Стоя перед дверью в квартиру, Александр сделал то, что делал всегда, когда на работе опять задерживали зарплату или на дороге попадался какой-нибудь хам, – он глубоко выдохнул, как бы выпустив из себя всё то дурное, что накопилось в нём за день, похлопал себя по щекам, приготовив лицо для радушной улыбки, которой он обычно встречал домочадцев, и наконец позвонил в звонок – три раза, чтобы отличить себя от незнакомцев.

– Господи, Саша! – Арина так и замерла в прихожей, приложив руку ко рту, и из глаз у неё хлынули слёзы.

Александр обнял её, отодвинул руку ото рта и крепко поцеловал.

– Папочка! – Из своей комнаты выбежала Алина и присоединилась к объятиям.

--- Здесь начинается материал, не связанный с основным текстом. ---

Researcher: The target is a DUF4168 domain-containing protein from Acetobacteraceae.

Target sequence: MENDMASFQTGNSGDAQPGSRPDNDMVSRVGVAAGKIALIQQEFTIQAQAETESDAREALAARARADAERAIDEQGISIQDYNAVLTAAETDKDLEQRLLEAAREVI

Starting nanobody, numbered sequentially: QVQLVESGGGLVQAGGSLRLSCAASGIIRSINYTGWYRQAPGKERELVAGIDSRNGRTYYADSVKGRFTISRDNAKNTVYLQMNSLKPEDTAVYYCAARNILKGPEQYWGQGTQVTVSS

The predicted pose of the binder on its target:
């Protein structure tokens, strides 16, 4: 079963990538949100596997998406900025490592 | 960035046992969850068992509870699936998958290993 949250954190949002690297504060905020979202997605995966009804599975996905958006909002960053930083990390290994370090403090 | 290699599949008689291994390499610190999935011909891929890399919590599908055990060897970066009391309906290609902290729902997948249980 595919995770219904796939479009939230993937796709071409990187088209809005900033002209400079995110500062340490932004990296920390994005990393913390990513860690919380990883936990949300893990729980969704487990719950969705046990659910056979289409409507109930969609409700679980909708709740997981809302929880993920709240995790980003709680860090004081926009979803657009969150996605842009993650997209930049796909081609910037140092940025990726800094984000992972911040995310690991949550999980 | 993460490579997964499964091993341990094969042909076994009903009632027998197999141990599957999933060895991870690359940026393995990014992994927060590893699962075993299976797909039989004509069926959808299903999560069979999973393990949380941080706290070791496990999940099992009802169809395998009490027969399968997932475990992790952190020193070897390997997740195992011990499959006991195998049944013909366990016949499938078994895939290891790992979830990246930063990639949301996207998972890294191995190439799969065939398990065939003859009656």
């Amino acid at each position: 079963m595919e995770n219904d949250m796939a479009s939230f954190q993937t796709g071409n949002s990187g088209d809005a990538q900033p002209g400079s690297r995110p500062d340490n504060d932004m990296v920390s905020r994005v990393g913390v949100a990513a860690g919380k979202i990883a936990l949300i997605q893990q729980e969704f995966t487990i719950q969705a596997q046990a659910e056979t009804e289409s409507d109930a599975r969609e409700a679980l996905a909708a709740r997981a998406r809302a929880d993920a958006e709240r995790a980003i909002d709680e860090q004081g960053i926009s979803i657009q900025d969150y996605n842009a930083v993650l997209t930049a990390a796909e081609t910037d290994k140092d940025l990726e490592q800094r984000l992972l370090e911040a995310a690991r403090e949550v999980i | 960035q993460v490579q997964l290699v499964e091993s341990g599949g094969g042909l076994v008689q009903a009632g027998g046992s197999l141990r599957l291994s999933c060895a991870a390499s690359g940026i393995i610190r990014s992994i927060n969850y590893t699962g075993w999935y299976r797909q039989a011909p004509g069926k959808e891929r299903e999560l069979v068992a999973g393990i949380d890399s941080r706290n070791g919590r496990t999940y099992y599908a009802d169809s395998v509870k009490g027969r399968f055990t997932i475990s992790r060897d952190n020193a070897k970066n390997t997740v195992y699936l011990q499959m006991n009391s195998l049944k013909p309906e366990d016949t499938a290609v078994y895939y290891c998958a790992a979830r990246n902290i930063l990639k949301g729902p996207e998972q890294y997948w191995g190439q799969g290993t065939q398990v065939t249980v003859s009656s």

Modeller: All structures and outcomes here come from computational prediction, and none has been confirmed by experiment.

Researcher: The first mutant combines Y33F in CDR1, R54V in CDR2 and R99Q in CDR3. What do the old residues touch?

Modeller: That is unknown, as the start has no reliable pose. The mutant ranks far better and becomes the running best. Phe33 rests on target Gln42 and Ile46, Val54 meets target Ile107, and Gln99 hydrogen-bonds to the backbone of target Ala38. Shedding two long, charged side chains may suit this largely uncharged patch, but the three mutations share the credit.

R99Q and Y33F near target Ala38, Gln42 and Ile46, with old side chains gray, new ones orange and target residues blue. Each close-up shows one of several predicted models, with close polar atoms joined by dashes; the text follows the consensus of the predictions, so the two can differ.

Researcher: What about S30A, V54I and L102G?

– Что ж ты не позвонил? – причитала Арина, вытирая слёзы. – Я бы приехала, забрала тебя на машине…

– Да нормально, я на скейте сам доехал, – пошутил Александр, думая тем самым разрядить обстановку.

– Саша! – как-то сердито-обиженно воскликнула Арина. – Никаких тебе больше скейтбордов! Мы… – её голос надломился от вновь накативших слёз, – мы очень за тебя переживали.

– Простите, я… не знаю, о чём я думал…

– Иди мой руки, я ужин поставлю, – и Арина поспешно, виляя своими крупными бёдрами, двинулась к холодильнику, стоявшему в конце коридора (на кухне он не умещался), достала оттуда красную кастрюлю с красной же прорезиненной крышкой и, ещё раз пройдя мимо Александра, понесла её на кухню. Александр нагнулся, чтобы разуться, но тут почувствовал, что сейчас, пожалуй, протаранит головой стоявший в прихожей большой аквариум с плавающим в нём одним-единственным сомом, поэтому, оглядевшись по сторонам, чтобы никто не видел (Алина уже ушла к себе в комнату – дальше тягаться с институтской домашкой, а Арина захлопотала по кухне), Александр снял пустующую сейчас кошачью корзинку (ни одна из трёх кошек почему-то не вышла поздороваться с ним) со стоявшего сбоку от входной двери декоративного пенька, присел на него и только тогда спокойно разулся.